Nick Audino of Newmark Pearson Commercial moderated the two-person panel of Sacramento-based lobbyist Matthew Hargrove, president and CEO of the California Business Properties Association, and Bonique Emerson, vice president of Precision Civil Engineering’s planning division.
Sacramento’s maze
Hargrove described Sacramento as a minefield for developers due to the roughly 2,500 bills that are introduced yearly, with the commercial real estate industry tracking around 400 of them.
“We probably are tracking more pieces of legislation than any other single industry,” Hargrove said. The most common pain points include the California Environmental Quality Act, zoning, greenhouse gas regulations and taxation and fees.
He said many policies indirectly impact real estate. For example, climate goals could require all buildings to move away from natural gas by 2045, which could potentially force developers to rethink infrastructure.
Where are the cranes?
Transfer taxes also drew attention. In Los Angeles, a 5.5% tax — Measure ULA — layered on top of existing fees has slowed development activity, according to Hargrove.
“That’s just a haircut off the top on a project,” he said, pointing to the lack of construction cranes in Downtown Los Angeles compared to other major cities.
Industrial buffers
The panel also discussed Assembly Bill 98, which introduced industrial buffers of up to 900 feet from sensitive receptors such as homes. Audino said that in the Central Valley, where farmland and residential use usually sit near industrial areas, such rules can reduce usable land and compliance site planning.
Hargrove warned that a push toward housing development in areas not traditionally zoned for it — support by many — could put industrial development in conflict with new housing.
“You’re going to get an EJ (environmental justice) group or a neighborhood group or NIMBY group come in and say, ‘you know, we really don’t like that warehouse, and we’ve now got apartments here,” Hargrove said.
CEQA bottlenecks
Emerson spoke on CEQA being a major bottleneck in the entitlement process, which can take 18 months for even simple projects and up to four years for complex or contested developments.

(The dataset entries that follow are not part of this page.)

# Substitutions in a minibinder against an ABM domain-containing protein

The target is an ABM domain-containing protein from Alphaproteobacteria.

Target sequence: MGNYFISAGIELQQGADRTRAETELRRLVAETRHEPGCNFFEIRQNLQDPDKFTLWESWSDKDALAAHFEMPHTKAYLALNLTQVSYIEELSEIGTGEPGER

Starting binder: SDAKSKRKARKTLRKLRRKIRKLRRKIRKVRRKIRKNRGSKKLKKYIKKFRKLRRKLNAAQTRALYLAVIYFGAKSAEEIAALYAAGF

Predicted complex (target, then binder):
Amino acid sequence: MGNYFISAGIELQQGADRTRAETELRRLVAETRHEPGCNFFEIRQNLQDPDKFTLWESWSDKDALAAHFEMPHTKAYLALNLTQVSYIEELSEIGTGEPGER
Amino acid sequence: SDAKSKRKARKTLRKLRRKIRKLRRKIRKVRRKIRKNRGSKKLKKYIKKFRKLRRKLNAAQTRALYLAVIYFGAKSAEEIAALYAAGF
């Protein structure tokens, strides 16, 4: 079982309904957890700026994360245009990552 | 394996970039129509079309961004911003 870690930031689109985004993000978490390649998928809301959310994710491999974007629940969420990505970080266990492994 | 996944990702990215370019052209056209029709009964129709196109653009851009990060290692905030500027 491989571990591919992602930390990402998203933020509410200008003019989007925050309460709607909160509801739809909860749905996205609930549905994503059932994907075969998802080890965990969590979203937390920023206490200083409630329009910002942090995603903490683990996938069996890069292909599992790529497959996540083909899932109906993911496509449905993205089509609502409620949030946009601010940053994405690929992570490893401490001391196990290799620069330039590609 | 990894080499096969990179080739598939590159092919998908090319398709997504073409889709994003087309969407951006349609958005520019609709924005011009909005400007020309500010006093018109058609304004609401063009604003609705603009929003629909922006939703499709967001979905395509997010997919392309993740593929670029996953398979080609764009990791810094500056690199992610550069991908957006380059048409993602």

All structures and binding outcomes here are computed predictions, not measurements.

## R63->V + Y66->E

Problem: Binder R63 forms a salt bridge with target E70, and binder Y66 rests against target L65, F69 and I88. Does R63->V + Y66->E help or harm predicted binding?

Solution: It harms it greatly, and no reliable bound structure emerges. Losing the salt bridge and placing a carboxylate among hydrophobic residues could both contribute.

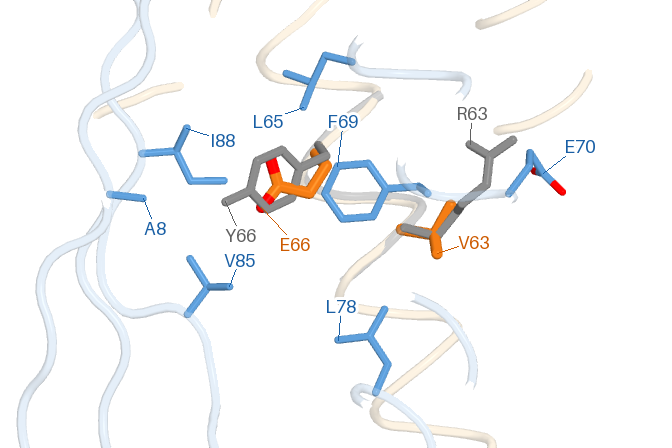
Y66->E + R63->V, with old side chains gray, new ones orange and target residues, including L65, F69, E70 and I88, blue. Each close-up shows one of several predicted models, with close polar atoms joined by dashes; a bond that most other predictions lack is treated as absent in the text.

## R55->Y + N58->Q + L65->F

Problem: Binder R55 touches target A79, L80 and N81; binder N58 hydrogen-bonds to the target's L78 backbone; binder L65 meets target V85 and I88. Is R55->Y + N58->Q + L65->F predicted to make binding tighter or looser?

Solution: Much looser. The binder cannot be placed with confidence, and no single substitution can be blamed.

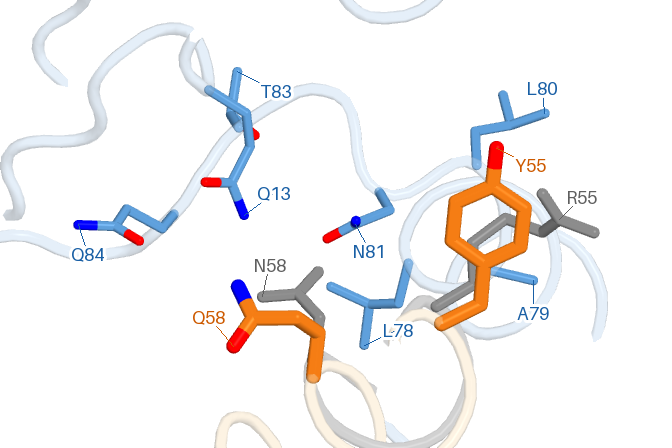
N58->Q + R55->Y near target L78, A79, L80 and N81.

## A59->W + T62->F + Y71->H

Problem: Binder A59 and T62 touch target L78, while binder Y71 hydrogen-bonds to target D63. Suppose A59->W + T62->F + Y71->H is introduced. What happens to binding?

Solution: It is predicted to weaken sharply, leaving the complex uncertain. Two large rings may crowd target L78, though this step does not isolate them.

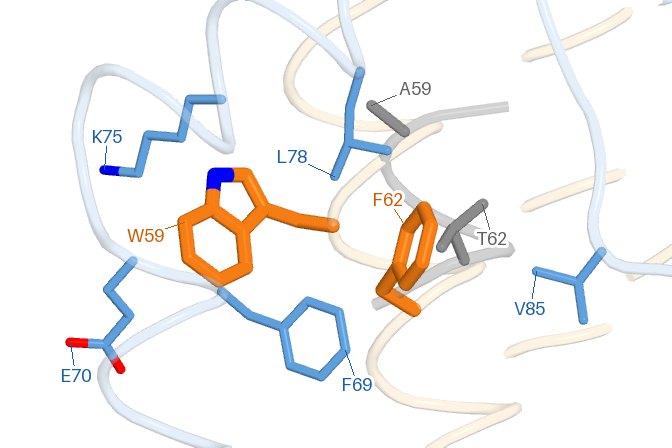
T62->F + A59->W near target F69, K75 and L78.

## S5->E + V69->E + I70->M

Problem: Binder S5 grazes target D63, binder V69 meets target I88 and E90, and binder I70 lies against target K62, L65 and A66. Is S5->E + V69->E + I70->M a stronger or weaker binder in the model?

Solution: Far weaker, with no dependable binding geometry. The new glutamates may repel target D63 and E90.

She advocated for expanding ministerial approvals — projects permitted by right without discretionary review, to bypass the slog of environmental analysis.
“If you can bypass that huge hurdle, that saves tons of time — at least a year on most projects,” Emerson said.
Mixed-use opportunities
Despite some statewide challenges, Hargrove pointed to opportunities in mixed-use development, where recent legislation provides CEQA exemptions and other incentives when residential components are included.
However, he warned that new bills are already emerging to roll back those benefits.
Fresno: ‘The Beachhead’
Despite challenges and uncertainty, Audino said Fresno is still the place to be.
“The deal always follows the path of least resistance,” Audino said. “Fresno is where everyone wants to be. It’s the beachhead of the Central Valley. It has the biggest opportunity to grow in every single sector.”